孩子緊緊地咬著下唇,躲在雪坡後看著這一場近在咫尺的屠殺,一顆心被狠狠地揪緊。她的眼神那般明亮,像是璀璨的星子,卻有那樣沉重的光芒閃爍在其中。燕洵的手有些冷,雖然仍舊緊緊地抱著她,卻有一種情緒流淌在血液裏,讓他幾乎不敢轉頭去正視孩子的眼睛,手臂下那具小小的身體散發著一種熱度,幾乎灼傷了他的手。

他看著帝國的統治者們將屠刀一次又一次地高懸在那些平民的頭頂,隻感覺他們砍掉的不是人頭,而是自己的信念。那些存在於心中太多年的執拗,被人一層一層地剝落,體無完膚,無處藏羞。

馬刀揮下,鮮血四濺,那些異族平民們麵色平靜,絲毫沒有半點麵對死亡的恐懼。楚喬清楚地看到,那不是懼怕到極致的麻木,不是不抱有任何希望的絕望,更不是絕望之下的自暴自棄,而是一種固執的倔強、徹骨的仇恨。所有人都很安靜,沒有哭鬧,沒有咒罵,就連老人懷裏的孩子都很乖巧,他們睜著雙眼,看著同族在劊子手的刀下一個一個地死去,眼神明亮,卻又暗暗翻滾著巨大的波濤。

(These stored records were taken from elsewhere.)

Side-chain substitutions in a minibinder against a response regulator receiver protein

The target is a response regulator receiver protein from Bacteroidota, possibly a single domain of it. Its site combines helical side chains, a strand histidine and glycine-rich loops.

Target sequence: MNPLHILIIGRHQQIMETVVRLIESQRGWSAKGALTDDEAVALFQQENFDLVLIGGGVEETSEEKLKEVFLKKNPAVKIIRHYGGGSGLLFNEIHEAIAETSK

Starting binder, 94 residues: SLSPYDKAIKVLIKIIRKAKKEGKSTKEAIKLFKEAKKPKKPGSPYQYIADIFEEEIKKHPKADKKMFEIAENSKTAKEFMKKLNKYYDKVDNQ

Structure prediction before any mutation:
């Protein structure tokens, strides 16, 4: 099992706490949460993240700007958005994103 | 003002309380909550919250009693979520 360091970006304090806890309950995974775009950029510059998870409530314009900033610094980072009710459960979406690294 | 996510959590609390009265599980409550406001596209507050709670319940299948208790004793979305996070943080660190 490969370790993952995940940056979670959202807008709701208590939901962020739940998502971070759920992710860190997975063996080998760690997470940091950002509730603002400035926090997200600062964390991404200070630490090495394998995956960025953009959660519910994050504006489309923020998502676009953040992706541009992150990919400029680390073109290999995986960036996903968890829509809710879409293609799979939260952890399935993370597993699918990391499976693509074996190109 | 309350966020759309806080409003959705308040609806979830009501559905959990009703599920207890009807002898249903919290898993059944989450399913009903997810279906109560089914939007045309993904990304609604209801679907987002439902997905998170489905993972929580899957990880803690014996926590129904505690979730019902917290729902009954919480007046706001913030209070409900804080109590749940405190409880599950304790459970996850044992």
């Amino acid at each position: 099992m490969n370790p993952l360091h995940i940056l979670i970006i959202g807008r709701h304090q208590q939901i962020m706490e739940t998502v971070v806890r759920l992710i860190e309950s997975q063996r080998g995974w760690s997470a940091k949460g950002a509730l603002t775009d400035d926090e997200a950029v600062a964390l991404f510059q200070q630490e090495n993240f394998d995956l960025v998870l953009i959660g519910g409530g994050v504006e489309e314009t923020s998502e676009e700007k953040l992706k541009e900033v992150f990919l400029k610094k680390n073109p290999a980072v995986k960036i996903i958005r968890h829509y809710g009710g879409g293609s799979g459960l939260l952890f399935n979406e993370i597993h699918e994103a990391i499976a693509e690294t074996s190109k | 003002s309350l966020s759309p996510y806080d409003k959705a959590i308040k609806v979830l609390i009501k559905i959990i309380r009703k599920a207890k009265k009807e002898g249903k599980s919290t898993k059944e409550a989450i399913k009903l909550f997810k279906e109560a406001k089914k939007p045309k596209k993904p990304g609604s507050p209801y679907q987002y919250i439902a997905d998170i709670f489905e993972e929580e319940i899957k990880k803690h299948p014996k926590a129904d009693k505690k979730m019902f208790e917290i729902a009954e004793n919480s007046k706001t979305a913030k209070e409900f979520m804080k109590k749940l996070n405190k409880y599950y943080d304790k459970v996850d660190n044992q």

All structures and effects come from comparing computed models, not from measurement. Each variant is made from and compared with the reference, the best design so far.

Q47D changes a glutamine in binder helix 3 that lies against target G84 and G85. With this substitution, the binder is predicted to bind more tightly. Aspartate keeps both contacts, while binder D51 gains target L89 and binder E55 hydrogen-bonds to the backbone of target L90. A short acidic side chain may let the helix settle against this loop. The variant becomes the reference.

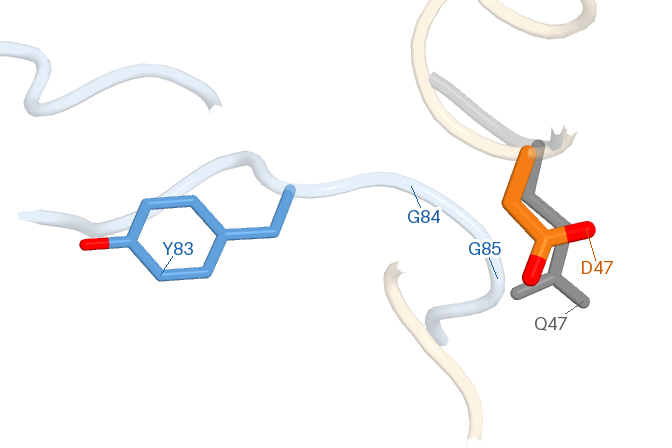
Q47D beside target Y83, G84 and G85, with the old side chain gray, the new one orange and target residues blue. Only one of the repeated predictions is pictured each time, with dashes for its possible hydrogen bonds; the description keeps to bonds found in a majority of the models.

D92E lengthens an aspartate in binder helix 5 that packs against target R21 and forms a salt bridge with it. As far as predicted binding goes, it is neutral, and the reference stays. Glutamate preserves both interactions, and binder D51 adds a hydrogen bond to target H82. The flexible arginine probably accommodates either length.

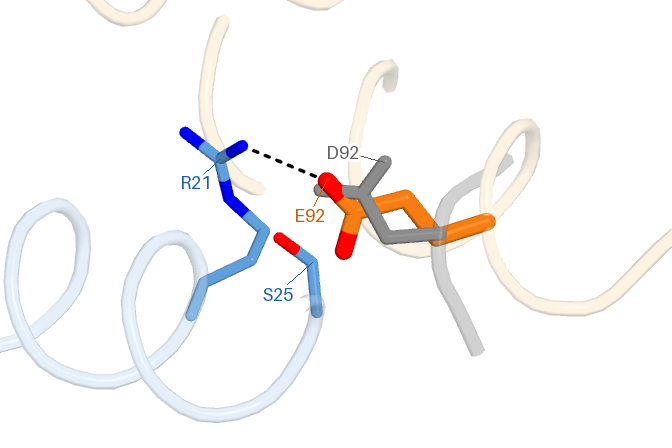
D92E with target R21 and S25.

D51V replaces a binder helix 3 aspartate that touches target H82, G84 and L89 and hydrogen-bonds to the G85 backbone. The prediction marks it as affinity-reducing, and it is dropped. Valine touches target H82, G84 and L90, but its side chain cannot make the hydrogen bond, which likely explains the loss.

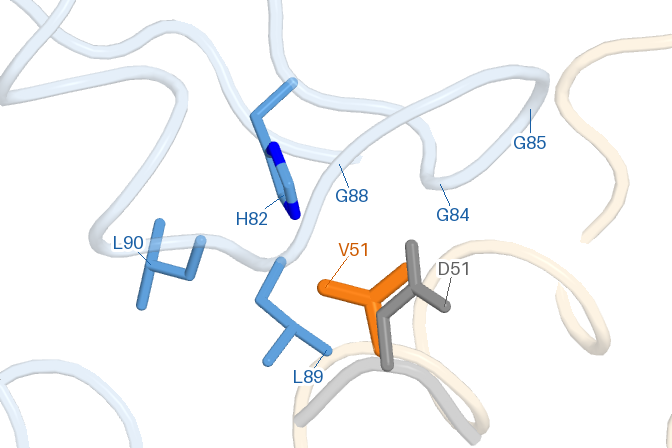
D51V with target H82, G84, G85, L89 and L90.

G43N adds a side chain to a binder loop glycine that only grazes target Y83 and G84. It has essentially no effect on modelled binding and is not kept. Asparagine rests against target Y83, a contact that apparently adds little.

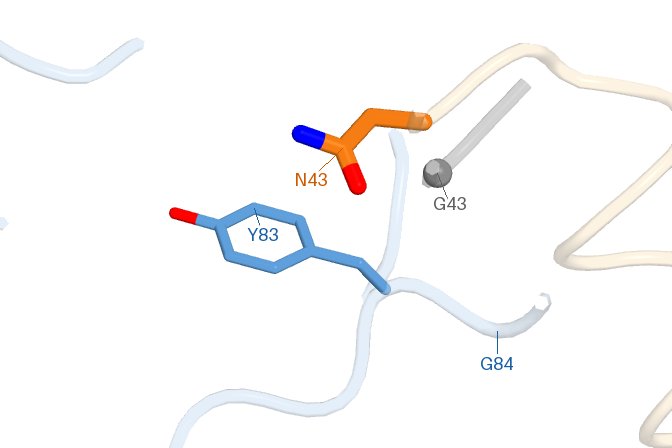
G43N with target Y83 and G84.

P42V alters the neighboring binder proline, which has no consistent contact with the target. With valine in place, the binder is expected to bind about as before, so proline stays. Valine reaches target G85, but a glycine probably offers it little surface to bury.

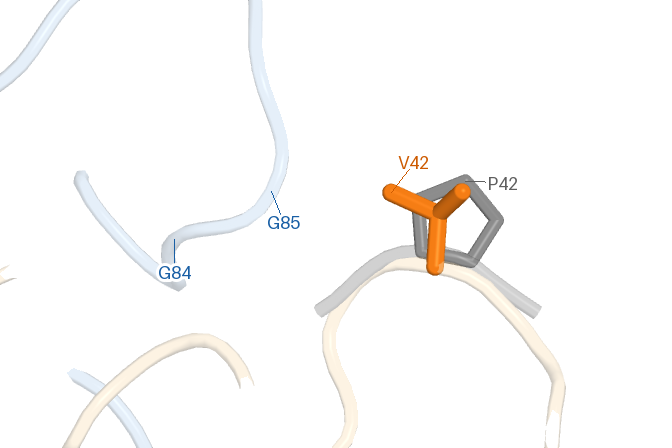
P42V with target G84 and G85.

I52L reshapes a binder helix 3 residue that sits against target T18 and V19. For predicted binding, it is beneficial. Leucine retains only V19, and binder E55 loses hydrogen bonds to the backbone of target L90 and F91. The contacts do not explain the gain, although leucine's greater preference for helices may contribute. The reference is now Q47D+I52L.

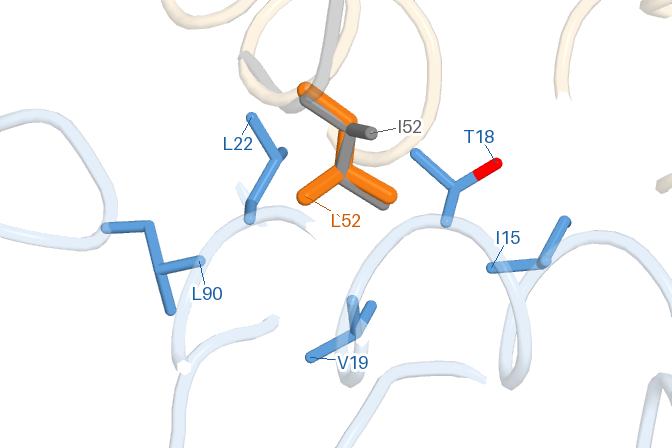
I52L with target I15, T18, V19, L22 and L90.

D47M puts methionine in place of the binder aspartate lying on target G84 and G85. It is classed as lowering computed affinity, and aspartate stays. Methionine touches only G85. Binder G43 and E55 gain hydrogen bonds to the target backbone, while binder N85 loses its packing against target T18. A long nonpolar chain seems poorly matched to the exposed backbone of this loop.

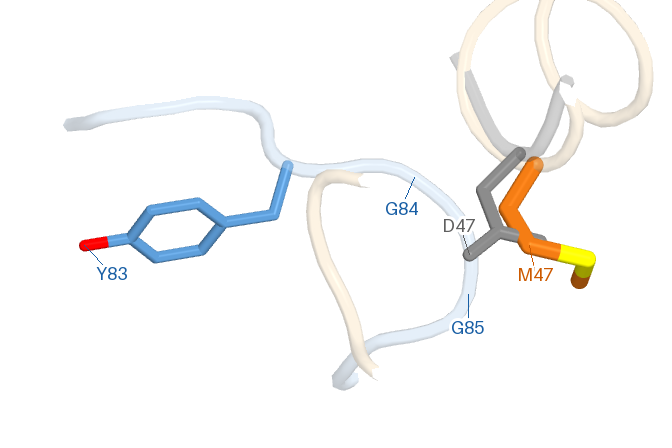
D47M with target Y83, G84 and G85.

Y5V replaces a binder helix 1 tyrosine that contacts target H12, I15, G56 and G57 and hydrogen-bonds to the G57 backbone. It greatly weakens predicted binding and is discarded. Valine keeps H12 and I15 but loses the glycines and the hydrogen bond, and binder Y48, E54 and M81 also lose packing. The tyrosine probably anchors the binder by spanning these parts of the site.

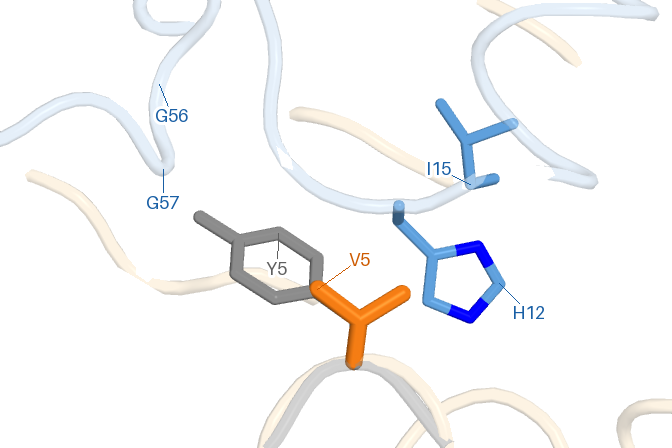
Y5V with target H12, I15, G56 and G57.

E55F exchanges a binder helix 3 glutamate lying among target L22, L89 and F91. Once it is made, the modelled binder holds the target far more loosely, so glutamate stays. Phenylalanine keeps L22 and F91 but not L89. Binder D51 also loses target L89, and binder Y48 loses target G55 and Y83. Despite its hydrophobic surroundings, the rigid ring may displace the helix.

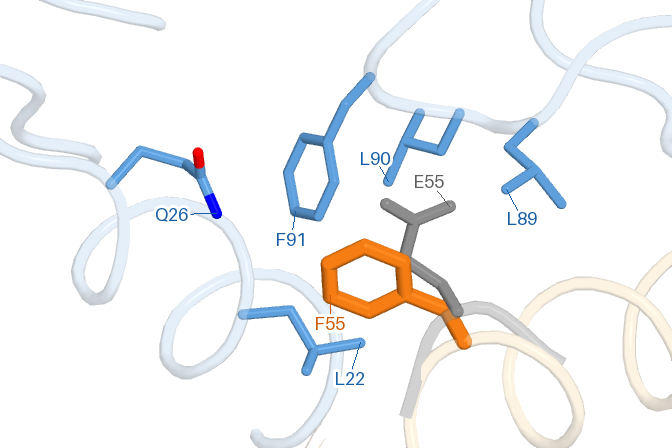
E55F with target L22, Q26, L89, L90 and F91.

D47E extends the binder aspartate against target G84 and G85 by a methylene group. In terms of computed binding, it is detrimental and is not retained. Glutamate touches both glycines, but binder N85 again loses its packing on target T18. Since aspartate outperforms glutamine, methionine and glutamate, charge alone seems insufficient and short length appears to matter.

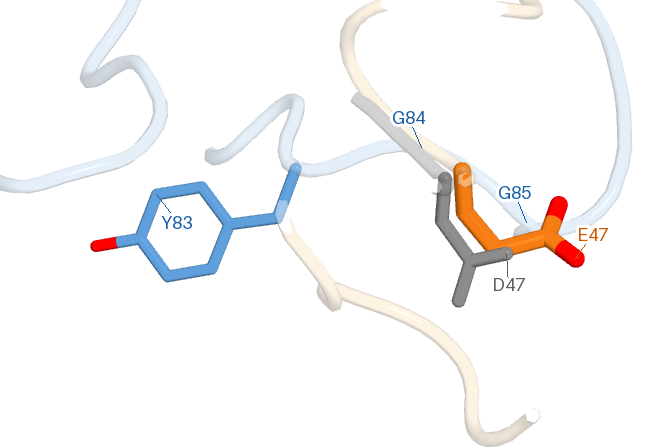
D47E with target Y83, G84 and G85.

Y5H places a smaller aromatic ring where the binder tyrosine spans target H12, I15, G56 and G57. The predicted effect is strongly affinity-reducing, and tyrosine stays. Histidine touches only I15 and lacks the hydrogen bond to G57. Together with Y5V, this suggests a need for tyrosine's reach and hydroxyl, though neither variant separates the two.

那是九天神明都要為之膽寒的仇恨,地底修羅都要為之退步的怨毒。

被壓抑在心底的憤怒和仇恨緩緩滋生了出來,孩子的拳頭握得死死的,像是嗜血的小狼。

就在這時,遠處突然傳來一陣急促的蹄聲,連同男人急切憤怒的大呼:“住手!都住手!”

雪白的戰馬迅速奔近,年輕的公子翻身跳下,發瘋一般揮鞭抽在持刀士兵的手腕上,擋在流民身前,憤怒地衝著將領大叫道:“薑賀,你幹什麼?”

“舒燁少將,我奉了軍令,正在處斬亂民。”將領見了公子,眉頭輕輕一皺,但還是下馬恭敬地行禮,沉聲說道。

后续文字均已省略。